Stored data
== Segment start ==

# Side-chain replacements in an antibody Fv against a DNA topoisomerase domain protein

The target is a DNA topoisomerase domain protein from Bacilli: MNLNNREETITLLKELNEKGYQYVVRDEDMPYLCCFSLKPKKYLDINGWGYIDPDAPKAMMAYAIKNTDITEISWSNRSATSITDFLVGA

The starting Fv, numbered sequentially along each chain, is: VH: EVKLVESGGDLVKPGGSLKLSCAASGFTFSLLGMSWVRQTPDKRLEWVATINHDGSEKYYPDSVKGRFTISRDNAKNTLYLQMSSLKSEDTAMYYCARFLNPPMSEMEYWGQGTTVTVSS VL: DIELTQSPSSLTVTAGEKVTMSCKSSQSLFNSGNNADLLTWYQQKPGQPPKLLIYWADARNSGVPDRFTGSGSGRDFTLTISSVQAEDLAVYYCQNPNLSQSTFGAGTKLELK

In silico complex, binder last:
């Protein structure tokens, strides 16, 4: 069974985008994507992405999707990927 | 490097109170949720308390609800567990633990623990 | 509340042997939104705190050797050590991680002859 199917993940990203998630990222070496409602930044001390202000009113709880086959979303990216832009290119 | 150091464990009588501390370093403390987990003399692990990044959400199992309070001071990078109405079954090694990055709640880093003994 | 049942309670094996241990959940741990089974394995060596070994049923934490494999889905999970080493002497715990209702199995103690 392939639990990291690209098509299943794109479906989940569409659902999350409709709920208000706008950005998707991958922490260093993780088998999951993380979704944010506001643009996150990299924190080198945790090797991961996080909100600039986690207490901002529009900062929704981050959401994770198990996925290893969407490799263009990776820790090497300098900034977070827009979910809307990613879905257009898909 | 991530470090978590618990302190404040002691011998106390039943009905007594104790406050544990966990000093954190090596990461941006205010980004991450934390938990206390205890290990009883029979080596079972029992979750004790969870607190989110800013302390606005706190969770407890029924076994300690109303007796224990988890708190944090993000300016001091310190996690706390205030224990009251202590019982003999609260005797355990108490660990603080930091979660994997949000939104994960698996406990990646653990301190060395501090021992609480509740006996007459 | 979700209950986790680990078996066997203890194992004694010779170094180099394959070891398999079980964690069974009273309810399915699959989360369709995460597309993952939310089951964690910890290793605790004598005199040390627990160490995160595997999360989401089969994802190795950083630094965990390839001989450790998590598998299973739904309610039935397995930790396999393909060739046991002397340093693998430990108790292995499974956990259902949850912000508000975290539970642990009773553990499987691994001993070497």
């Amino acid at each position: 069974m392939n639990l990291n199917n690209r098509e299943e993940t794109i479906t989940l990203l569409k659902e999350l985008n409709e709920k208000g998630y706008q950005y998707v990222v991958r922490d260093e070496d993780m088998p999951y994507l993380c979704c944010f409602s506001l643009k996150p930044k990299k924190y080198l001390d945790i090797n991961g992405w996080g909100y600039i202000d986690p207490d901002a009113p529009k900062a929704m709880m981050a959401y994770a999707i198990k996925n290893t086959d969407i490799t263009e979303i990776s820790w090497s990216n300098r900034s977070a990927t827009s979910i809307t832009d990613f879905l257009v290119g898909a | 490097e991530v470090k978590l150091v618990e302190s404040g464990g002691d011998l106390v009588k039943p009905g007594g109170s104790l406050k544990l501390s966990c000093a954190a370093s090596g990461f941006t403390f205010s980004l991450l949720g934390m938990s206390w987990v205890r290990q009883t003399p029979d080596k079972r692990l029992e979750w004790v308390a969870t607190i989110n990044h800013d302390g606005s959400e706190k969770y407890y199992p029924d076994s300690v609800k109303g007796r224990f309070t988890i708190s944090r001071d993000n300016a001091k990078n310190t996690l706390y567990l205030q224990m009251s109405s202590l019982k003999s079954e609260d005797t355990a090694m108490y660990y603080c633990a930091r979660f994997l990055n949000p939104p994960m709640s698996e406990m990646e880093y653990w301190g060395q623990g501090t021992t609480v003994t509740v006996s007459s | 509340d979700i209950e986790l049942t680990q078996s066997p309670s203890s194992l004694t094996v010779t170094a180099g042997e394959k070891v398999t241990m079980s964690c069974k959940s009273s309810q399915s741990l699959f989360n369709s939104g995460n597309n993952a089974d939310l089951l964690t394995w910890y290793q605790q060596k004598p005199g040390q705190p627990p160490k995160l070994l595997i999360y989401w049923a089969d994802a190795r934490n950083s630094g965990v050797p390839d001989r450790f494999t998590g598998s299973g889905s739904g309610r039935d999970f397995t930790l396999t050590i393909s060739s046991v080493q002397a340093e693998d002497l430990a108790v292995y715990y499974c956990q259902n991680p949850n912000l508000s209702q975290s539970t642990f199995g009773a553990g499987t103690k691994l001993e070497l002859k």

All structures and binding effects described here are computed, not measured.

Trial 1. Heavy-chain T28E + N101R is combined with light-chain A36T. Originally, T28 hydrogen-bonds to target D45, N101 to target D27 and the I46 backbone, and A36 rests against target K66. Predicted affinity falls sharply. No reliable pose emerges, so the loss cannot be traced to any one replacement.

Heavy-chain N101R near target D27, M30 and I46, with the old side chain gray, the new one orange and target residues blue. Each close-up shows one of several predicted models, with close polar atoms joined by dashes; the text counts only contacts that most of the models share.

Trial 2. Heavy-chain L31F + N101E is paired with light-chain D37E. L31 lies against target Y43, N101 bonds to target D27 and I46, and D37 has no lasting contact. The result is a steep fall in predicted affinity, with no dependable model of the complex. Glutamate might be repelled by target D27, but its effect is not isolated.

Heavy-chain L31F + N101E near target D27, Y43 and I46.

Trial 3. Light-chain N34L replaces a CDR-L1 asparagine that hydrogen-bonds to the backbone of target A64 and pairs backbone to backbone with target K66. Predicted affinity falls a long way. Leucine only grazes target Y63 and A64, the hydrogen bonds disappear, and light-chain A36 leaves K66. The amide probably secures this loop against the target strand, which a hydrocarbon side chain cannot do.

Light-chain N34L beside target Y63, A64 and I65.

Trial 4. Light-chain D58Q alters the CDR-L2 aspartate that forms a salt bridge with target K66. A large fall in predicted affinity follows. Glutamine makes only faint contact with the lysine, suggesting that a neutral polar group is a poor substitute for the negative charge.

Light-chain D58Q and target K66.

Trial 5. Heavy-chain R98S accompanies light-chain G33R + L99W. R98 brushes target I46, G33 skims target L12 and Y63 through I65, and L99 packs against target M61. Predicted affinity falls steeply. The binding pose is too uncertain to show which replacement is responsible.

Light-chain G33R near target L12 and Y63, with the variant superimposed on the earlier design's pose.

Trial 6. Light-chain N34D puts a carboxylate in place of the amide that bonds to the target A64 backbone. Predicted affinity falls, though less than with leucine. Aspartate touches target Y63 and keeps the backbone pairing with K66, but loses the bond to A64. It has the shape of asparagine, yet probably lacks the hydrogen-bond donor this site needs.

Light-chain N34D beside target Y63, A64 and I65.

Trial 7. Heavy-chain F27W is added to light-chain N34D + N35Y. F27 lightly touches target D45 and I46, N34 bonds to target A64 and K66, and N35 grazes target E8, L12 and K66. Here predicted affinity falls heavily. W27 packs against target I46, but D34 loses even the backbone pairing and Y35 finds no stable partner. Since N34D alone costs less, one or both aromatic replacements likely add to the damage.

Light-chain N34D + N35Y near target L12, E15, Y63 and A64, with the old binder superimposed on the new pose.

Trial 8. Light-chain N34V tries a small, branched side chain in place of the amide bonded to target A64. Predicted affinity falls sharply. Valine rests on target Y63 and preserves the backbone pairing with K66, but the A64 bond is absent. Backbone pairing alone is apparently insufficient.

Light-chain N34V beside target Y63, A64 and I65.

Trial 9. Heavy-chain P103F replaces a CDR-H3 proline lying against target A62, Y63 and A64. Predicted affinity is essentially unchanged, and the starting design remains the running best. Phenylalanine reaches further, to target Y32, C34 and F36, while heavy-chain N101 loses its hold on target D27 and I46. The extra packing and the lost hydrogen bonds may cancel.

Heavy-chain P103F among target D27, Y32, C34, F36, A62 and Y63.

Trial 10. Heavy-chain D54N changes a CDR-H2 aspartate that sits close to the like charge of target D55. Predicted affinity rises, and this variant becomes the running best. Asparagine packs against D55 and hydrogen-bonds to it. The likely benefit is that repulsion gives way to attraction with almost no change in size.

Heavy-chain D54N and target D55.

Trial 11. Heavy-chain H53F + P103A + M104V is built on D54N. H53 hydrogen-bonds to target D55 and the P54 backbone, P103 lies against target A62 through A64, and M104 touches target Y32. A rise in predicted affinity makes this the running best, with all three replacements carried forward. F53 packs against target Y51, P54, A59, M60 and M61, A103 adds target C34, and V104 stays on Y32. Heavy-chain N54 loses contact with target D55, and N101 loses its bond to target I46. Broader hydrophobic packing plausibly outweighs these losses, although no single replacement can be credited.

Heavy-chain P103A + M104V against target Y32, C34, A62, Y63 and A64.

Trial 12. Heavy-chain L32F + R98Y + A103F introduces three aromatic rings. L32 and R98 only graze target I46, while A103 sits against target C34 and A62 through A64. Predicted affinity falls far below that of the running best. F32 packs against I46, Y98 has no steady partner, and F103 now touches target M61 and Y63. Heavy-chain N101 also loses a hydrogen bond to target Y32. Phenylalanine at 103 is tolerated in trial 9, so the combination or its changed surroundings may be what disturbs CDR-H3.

== Segment end ==

Work required: Would you copy every line of the entries in which "makes" appears?

Task response:
Trial 4. Light-chain D58Q alters the CDR-L2 aspartate that forms a salt bridge with target K66. A large fall in predicted affinity follows. Glutamine makes only faint contact with the lysine, suggesting that a neutral polar group is a poor substitute for the negative charge.
Trial 11. Heavy-chain H53F + P103A + M104V is built on D54N. H53 hydrogen-bonds to target D55 and the P54 backbone, P103 lies against target A62 through A64, and M104 touches target Y32. A rise in predicted affinity makes this the running best, with all three replacements carried forward. F53 packs against target Y51, P54, A59, M60 and M61, A103 adds target C34, and V104 stays on Y32. Heavy-chain N54 loses contact with target D55, and N101 loses its bond to target I46. Broader hydrophobic packing plausibly outweighs these losses, although no single replacement can be credited.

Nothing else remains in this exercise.